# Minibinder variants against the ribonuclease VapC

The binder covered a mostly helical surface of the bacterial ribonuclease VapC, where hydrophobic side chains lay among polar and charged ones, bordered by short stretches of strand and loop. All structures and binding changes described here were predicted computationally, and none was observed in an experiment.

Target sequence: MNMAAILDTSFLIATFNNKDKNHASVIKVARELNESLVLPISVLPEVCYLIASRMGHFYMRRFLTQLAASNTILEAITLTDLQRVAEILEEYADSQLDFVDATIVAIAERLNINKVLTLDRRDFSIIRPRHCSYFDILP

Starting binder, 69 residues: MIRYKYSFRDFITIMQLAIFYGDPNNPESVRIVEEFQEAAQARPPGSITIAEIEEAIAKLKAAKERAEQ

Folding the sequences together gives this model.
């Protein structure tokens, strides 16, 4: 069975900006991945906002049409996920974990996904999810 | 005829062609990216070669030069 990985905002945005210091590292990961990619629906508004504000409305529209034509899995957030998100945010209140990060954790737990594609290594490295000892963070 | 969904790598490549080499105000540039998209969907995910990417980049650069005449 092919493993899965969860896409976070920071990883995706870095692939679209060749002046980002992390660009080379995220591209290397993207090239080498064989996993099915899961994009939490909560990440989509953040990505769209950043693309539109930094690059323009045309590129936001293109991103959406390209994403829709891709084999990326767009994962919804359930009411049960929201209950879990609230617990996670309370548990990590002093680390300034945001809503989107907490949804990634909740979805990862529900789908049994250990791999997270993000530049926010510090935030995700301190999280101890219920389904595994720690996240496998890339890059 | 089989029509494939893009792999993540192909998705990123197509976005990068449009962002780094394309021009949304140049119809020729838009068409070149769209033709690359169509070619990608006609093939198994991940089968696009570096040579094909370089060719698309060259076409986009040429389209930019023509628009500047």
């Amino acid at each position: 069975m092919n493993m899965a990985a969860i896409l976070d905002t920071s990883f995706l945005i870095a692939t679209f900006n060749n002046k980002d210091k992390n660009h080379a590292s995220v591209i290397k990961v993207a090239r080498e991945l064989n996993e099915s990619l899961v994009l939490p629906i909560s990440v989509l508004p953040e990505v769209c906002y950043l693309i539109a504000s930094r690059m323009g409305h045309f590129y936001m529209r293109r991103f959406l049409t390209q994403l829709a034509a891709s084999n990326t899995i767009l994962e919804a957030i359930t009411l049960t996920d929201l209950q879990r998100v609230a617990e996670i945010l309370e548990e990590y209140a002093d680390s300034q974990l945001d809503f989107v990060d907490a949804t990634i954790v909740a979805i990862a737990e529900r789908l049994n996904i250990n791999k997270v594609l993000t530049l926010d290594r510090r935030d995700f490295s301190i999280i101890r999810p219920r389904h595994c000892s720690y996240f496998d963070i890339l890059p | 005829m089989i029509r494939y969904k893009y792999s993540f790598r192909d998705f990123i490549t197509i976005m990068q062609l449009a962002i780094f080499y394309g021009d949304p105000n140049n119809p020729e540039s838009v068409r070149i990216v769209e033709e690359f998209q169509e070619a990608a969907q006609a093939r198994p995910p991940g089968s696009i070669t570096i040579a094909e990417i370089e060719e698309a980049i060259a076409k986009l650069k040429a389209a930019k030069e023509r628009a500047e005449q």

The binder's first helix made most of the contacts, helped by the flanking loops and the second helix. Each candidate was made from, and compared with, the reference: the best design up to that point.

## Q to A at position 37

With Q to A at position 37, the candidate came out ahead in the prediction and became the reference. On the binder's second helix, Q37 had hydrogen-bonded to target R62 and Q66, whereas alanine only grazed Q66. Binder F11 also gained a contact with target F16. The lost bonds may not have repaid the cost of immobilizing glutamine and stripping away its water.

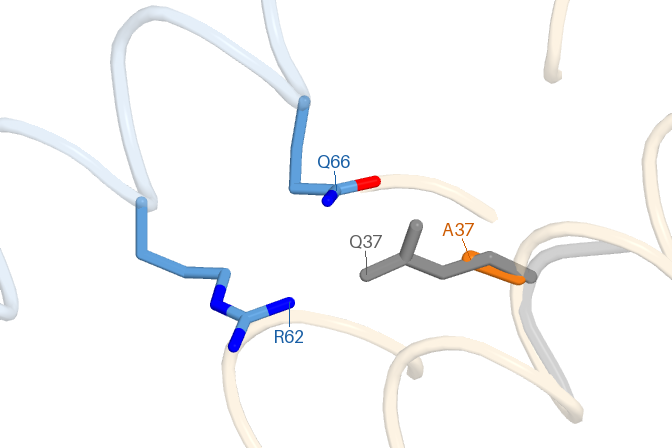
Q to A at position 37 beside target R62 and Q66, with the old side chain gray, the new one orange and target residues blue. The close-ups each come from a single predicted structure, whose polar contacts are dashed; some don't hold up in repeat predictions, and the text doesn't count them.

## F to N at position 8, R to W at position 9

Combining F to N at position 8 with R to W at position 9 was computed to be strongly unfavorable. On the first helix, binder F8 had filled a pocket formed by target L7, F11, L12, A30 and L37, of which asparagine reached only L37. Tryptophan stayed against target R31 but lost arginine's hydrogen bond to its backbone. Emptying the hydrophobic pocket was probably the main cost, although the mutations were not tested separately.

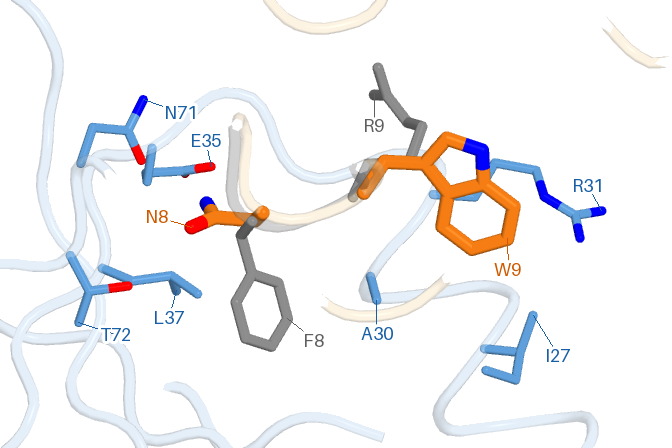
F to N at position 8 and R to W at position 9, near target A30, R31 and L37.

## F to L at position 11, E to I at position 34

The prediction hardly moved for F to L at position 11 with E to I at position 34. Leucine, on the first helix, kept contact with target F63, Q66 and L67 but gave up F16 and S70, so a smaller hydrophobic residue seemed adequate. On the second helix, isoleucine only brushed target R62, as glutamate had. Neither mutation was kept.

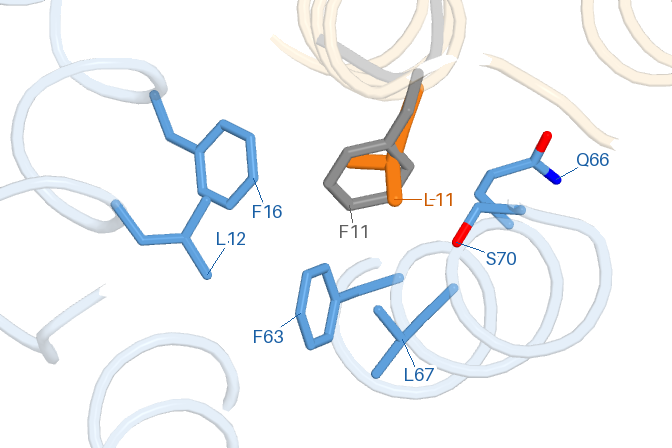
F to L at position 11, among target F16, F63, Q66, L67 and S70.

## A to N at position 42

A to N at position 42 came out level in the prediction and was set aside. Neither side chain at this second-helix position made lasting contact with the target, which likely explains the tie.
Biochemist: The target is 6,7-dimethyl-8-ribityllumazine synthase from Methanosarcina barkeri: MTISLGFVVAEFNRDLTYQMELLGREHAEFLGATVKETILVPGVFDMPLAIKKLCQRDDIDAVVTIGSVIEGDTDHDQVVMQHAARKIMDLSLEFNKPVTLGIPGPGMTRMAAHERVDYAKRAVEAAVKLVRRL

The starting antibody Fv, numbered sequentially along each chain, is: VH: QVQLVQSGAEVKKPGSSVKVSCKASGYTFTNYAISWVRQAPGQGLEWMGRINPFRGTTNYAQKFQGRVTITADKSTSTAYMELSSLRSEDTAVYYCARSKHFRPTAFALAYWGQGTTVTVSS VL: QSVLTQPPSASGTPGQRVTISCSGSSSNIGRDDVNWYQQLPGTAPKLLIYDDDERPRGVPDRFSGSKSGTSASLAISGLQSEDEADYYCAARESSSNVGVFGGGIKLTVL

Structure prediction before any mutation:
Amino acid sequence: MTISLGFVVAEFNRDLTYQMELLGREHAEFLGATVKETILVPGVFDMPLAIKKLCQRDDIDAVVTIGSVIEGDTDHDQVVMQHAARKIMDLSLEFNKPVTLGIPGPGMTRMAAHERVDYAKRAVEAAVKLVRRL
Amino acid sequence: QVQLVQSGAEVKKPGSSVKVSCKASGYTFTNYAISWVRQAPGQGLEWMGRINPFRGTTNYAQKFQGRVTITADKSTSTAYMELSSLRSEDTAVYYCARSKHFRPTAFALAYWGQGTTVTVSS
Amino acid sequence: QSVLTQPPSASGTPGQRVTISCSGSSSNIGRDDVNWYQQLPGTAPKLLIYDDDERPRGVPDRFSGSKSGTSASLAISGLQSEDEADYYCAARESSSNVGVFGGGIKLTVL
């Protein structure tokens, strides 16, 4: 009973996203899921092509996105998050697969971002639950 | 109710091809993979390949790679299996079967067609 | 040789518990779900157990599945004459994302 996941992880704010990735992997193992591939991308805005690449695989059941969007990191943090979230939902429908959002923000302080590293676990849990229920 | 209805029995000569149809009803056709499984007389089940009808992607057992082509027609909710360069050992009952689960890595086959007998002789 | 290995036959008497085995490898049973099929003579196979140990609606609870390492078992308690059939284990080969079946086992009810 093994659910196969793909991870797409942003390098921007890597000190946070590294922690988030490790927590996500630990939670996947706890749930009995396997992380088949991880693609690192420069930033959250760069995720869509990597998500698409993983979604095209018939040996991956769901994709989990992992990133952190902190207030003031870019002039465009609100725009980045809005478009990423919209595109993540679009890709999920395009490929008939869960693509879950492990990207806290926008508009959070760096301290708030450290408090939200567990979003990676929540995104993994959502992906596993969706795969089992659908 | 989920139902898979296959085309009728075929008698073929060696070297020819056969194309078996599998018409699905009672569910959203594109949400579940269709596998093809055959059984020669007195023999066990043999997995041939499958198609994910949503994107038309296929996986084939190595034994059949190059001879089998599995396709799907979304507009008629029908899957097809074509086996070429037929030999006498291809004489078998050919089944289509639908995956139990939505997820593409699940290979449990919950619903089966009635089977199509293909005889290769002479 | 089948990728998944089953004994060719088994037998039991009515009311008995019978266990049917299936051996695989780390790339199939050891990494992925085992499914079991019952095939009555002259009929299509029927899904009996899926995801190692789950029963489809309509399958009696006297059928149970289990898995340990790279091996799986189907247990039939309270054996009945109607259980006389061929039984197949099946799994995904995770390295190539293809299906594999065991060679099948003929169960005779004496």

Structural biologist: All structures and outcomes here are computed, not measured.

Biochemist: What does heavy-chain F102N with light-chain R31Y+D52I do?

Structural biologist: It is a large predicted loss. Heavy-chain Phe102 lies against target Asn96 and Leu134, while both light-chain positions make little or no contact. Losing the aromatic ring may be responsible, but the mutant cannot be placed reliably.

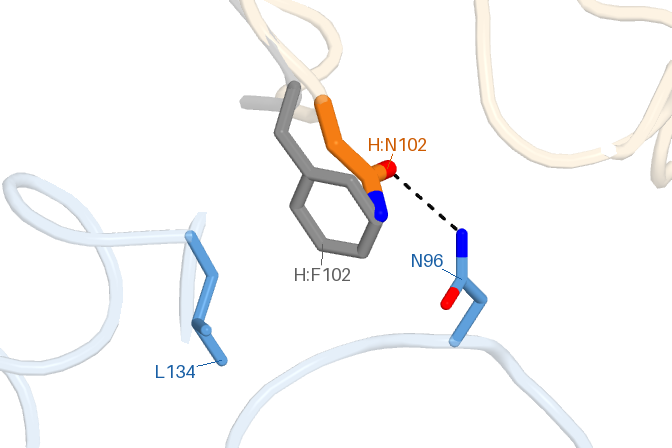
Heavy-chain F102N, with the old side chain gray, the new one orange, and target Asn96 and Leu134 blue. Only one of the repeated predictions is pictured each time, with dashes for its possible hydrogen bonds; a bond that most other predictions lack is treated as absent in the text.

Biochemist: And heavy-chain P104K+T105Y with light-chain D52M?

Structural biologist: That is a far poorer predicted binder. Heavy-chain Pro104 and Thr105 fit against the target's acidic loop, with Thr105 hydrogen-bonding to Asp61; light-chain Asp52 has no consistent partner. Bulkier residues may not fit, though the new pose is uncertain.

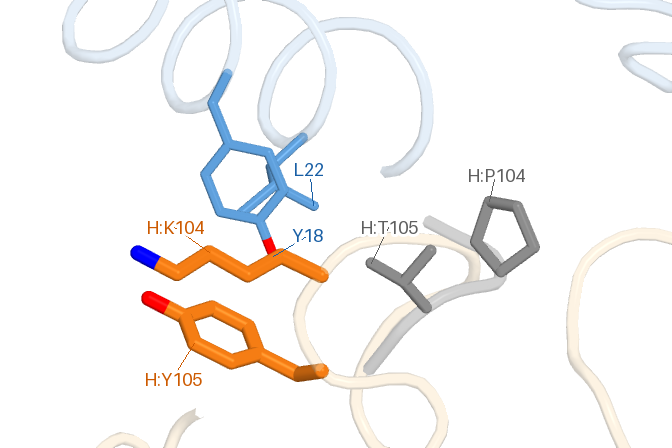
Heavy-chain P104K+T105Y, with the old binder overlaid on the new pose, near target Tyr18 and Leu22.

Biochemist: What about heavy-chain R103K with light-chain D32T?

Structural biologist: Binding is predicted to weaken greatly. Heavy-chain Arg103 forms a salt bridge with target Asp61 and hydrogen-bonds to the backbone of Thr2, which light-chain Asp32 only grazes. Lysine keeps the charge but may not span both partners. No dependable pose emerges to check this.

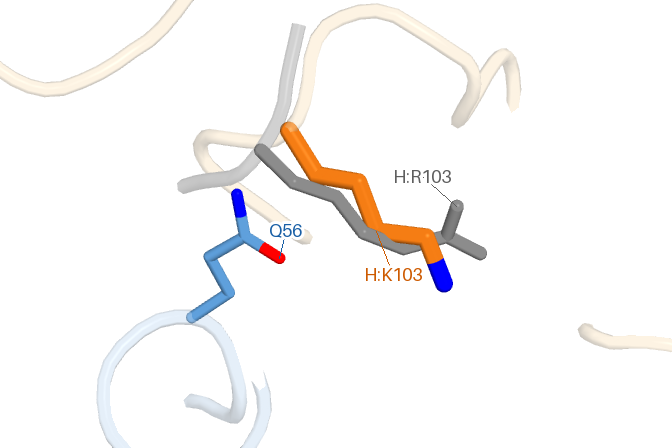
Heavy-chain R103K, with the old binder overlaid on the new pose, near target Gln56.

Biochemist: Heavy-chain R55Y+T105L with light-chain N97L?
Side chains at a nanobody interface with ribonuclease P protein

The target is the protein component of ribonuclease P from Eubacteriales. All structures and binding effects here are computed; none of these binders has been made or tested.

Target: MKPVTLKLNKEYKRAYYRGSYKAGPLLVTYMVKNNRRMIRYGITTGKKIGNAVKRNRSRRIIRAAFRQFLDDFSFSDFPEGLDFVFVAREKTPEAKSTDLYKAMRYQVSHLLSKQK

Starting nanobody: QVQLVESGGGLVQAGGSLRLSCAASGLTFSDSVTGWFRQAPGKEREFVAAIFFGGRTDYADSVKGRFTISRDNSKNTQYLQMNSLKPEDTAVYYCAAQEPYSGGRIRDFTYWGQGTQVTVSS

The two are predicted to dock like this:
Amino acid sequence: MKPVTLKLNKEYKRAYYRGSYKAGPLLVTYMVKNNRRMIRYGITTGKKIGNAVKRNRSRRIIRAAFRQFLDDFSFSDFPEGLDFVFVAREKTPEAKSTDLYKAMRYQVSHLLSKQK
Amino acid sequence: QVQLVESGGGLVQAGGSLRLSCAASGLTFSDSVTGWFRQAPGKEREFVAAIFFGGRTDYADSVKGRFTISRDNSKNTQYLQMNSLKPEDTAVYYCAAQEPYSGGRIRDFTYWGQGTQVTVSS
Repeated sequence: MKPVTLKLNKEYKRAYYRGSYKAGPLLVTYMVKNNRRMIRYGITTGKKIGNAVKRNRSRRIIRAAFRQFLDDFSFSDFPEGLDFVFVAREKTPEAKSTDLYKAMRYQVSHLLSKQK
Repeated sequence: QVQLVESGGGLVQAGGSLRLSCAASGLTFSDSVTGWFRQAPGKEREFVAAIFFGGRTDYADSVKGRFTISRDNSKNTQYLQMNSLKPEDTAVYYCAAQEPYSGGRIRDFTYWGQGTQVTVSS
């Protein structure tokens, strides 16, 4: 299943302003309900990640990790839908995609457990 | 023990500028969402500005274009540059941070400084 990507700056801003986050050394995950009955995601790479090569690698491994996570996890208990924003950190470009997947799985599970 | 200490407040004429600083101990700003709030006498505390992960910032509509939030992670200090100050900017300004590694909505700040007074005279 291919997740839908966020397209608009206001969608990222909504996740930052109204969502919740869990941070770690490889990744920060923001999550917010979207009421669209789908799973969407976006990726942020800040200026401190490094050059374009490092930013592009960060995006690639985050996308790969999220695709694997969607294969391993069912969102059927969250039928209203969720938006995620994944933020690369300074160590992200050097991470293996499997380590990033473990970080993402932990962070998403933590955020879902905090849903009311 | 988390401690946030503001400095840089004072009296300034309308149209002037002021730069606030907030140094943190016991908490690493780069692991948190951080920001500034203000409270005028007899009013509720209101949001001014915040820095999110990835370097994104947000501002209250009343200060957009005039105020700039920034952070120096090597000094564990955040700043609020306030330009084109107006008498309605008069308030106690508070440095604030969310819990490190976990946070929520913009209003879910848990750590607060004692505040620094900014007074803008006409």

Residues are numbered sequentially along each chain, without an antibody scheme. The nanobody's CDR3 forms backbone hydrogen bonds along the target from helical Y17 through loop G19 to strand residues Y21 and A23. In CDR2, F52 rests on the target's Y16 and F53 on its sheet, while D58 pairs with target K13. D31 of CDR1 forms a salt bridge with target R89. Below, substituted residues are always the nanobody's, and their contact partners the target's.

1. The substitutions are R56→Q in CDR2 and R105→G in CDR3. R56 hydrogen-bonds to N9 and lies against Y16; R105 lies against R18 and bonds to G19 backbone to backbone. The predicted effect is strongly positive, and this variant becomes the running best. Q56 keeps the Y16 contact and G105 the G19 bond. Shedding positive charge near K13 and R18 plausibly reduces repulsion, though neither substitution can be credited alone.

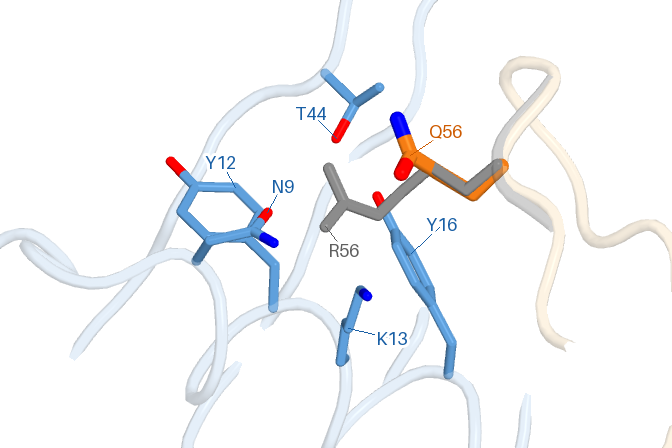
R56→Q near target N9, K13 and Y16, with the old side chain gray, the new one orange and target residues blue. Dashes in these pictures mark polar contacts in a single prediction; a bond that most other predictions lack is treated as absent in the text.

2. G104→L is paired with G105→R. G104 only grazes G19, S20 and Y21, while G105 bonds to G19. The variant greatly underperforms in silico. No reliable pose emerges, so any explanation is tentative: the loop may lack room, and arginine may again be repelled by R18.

--*--

• DIRECTIONS FOR THIS TASK:
Transcribe, exactly and without pictures, everything in the data from the line with "Combining F to" down to the line with "Structure prediction before", both included.

• EXERCISE RESULT:
Combining F to N at position 8 with R to W at position 9 was computed to be strongly unfavorable. On the first helix, binder F8 had filled a pocket formed by target L7, F11, L12, A30 and L37, of which asparagine reached only L37. Tryptophan stayed against target R31 but lost arginine's hydrogen bond to its backbone. Emptying the hydrophobic pocket was probably the main cost, although the mutations were not tested separately.

F to N at position 8 and R to W at position 9, near target A30, R31 and L37.

## F to L at position 11, E to I at position 34

The prediction hardly moved for F to L at position 11 with E to I at position 34. Leucine, on the first helix, kept contact with target F63, Q66 and L67 but gave up F16 and S70, so a smaller hydrophobic residue seemed adequate. On the second helix, isoleucine only brushed target R62, as glutamate had. Neither mutation was kept.

F to L at position 11, among target F16, F63, Q66, L67 and S70.

## A to N at position 42

A to N at position 42 came out level in the prediction and was set aside. Neither side chain at this second-helix position made lasting contact with the target, which likely explains the tie.
Biochemist: The target is 6,7-dimethyl-8-ribityllumazine synthase from Methanosarcina barkeri: MTISLGFVVAEFNRDLTYQMELLGREHAEFLGATVKETILVPGVFDMPLAIKKLCQRDDIDAVVTIGSVIEGDTDHDQVVMQHAARKIMDLSLEFNKPVTLGIPGPGMTRMAAHERVDYAKRAVEAAVKLVRRL

The starting antibody Fv, numbered sequentially along each chain, is: VH: QVQLVQSGAEVKKPGSSVKVSCKASGYTFTNYAISWVRQAPGQGLEWMGRINPFRGTTNYAQKFQGRVTITADKSTSTAYMELSSLRSEDTAVYYCARSKHFRPTAFALAYWGQGTTVTVSS VL: QSVLTQPPSASGTPGQRVTISCSGSSSNIGRDDVNWYQQLPGTAPKLLIYDDDERPRGVPDRFSGSKSGTSASLAISGLQSEDEADYYCAARESSSNVGVFGGGIKLTVL

Structure prediction before any mutation:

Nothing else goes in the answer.